----- SUPPLIED RECORDS
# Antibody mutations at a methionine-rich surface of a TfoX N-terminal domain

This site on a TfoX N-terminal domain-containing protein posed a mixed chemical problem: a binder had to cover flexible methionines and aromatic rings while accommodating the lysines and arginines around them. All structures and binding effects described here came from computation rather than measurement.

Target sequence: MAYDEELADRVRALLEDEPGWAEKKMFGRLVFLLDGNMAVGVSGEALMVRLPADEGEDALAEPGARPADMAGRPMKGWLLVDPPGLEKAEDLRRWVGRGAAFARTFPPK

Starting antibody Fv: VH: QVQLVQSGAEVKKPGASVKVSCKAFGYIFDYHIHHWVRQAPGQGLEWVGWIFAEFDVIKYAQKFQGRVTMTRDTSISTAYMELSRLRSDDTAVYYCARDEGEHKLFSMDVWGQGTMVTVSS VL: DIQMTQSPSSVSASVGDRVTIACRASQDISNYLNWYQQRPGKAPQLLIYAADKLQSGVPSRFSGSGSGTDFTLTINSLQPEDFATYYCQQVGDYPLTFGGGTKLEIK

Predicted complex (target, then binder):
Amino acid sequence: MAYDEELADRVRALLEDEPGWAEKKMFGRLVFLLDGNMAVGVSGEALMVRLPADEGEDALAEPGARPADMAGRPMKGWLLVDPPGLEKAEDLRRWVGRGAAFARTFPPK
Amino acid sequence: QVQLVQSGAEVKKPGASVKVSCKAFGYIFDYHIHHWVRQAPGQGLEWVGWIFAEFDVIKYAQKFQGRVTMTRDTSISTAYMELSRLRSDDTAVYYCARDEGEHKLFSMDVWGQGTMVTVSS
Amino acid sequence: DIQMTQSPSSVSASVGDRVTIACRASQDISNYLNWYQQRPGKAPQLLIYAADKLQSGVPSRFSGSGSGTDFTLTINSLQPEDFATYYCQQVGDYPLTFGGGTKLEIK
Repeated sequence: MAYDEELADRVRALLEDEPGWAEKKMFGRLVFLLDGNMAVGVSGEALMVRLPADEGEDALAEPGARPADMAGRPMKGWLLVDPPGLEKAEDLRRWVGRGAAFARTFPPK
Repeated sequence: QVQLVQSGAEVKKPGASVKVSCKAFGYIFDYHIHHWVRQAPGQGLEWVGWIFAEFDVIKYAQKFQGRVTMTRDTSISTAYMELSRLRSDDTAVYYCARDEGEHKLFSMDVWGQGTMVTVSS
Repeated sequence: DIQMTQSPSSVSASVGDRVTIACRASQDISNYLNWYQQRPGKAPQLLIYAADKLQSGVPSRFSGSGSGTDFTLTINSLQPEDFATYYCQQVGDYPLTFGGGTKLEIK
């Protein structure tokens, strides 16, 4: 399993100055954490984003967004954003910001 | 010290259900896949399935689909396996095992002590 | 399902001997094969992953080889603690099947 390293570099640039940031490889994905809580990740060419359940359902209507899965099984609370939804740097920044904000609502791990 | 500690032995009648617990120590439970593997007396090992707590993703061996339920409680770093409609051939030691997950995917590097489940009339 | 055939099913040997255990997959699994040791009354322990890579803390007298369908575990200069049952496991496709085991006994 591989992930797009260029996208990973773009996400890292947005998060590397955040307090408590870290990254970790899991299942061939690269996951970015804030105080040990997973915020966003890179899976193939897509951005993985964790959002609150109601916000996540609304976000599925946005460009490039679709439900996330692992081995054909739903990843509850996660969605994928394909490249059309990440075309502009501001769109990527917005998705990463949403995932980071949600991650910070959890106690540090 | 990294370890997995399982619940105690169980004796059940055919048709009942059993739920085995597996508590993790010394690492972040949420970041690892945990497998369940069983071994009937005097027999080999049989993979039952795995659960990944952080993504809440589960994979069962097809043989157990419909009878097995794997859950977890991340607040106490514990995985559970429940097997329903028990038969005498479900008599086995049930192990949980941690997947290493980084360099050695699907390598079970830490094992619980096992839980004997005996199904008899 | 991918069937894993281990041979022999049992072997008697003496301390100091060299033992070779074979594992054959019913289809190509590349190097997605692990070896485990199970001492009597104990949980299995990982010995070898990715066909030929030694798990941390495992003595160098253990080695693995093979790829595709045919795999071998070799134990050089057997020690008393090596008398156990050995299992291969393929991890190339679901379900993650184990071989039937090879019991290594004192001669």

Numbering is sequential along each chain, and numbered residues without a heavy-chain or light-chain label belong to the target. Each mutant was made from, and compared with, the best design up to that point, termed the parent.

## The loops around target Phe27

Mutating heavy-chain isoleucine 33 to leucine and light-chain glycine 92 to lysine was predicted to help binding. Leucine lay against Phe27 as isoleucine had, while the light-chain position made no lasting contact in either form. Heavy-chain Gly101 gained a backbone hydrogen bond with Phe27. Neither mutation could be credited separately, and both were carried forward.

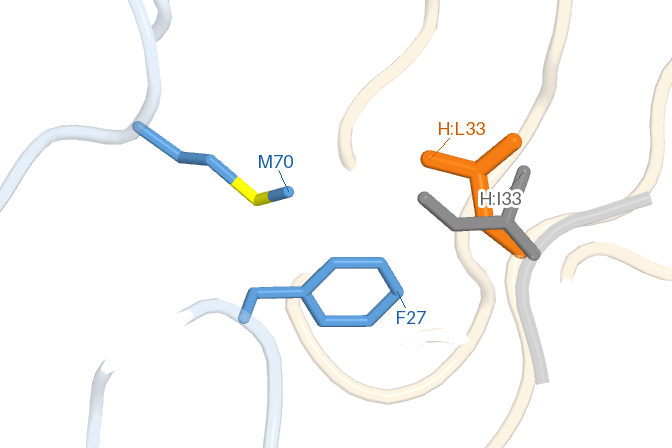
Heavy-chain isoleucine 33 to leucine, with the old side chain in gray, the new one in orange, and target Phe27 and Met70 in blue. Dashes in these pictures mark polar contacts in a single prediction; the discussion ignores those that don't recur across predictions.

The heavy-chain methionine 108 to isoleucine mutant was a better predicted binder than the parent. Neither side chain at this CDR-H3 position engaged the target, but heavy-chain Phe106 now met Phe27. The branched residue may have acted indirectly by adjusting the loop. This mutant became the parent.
----------
### INSTRUCTIONS FOR THE TASK
Each line in the listing above from the one containing "Numbering is sequential" through the one containing "## The loops around target Phe27" should be repeated exactly, and no other line.

### TASK ANSWER
Numbering is sequential along each chain, and numbered residues without a heavy-chain or light-chain label belong to the target. Each mutant was made from, and compared with, the best design up to that point, termed the parent.

## The loops around target Phe27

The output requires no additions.